# What you have to do
Repeat the lines of the data exactly, from the first one through the one that contains "The target is".

Saved data entries:
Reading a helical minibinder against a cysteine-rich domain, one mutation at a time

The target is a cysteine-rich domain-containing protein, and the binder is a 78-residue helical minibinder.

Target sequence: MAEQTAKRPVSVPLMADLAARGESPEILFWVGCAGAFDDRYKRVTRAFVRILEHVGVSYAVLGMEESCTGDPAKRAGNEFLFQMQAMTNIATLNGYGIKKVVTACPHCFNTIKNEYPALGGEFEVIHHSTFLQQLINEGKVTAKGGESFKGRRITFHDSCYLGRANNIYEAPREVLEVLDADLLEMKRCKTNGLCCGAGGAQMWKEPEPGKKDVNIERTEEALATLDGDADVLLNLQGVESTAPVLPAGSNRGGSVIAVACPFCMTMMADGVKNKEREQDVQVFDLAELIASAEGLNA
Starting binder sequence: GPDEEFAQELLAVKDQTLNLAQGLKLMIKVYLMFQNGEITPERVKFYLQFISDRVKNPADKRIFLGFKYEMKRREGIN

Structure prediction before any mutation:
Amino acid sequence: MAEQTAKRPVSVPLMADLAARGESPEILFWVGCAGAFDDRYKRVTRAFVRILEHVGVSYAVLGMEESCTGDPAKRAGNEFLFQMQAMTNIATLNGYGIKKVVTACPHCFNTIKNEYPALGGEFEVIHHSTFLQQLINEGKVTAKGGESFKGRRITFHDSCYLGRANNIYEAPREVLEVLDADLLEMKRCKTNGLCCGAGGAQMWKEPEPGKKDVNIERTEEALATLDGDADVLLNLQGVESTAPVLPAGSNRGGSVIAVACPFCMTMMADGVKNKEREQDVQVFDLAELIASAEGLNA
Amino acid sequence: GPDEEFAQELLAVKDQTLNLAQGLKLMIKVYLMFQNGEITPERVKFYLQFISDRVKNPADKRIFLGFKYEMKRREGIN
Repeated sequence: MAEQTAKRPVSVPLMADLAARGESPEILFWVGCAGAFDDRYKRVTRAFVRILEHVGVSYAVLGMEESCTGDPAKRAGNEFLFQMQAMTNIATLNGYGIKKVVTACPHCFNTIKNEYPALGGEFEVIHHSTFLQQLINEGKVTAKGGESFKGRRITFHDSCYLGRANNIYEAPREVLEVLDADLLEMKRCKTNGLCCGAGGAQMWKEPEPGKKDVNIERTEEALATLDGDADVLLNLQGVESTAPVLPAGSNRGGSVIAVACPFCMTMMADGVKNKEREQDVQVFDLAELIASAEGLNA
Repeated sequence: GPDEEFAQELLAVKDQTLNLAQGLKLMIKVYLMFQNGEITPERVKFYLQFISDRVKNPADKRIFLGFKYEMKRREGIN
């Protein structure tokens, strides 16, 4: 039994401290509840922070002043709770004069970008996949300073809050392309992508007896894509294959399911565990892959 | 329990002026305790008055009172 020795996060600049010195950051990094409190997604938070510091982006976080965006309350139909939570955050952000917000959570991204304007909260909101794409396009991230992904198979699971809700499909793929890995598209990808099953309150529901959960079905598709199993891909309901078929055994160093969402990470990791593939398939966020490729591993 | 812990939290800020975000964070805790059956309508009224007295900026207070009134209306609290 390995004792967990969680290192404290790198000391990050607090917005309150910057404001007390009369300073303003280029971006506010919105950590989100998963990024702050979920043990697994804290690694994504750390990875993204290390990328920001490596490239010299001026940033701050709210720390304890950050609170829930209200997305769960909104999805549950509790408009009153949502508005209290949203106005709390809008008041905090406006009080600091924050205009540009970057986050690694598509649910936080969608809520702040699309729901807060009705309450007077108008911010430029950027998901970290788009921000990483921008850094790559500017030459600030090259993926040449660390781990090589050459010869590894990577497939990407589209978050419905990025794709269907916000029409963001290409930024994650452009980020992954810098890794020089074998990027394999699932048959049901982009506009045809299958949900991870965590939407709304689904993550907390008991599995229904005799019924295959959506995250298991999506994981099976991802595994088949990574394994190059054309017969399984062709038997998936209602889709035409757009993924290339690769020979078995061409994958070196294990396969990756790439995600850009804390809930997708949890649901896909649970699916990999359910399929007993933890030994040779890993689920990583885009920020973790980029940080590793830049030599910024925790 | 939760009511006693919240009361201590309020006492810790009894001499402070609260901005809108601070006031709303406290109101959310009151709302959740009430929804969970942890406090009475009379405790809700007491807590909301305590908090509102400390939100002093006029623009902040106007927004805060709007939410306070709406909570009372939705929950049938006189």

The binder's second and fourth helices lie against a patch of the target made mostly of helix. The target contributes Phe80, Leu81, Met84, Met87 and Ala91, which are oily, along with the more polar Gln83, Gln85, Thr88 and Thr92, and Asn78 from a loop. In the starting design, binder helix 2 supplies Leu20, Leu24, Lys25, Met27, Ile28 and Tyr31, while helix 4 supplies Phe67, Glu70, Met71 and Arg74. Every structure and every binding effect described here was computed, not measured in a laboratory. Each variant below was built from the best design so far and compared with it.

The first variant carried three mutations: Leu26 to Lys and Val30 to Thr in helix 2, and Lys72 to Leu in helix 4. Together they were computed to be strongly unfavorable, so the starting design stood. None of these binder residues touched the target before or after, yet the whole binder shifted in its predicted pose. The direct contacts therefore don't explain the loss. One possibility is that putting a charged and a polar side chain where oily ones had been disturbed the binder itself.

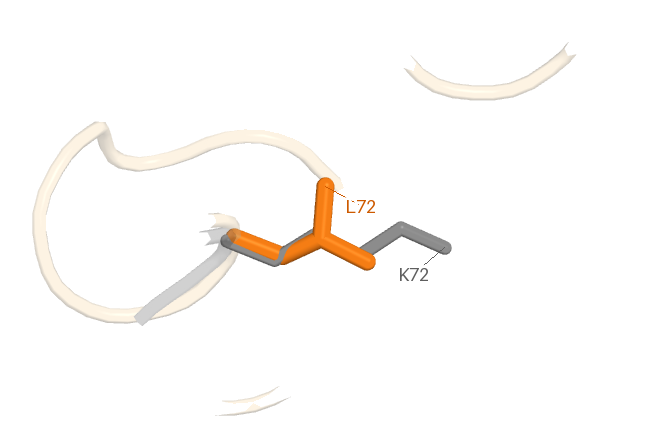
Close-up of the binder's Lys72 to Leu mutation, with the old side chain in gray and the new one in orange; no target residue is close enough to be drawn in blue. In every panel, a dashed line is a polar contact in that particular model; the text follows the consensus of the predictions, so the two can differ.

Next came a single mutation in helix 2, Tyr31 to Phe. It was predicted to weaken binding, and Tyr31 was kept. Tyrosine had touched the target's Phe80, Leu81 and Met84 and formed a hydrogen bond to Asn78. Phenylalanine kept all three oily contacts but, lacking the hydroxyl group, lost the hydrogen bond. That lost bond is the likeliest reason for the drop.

# Result
Reading a helical minibinder against a cysteine-rich domain, one mutation at a time

The target is a cysteine-rich domain-containing protein, and the binder is a 78-residue helical minibinder.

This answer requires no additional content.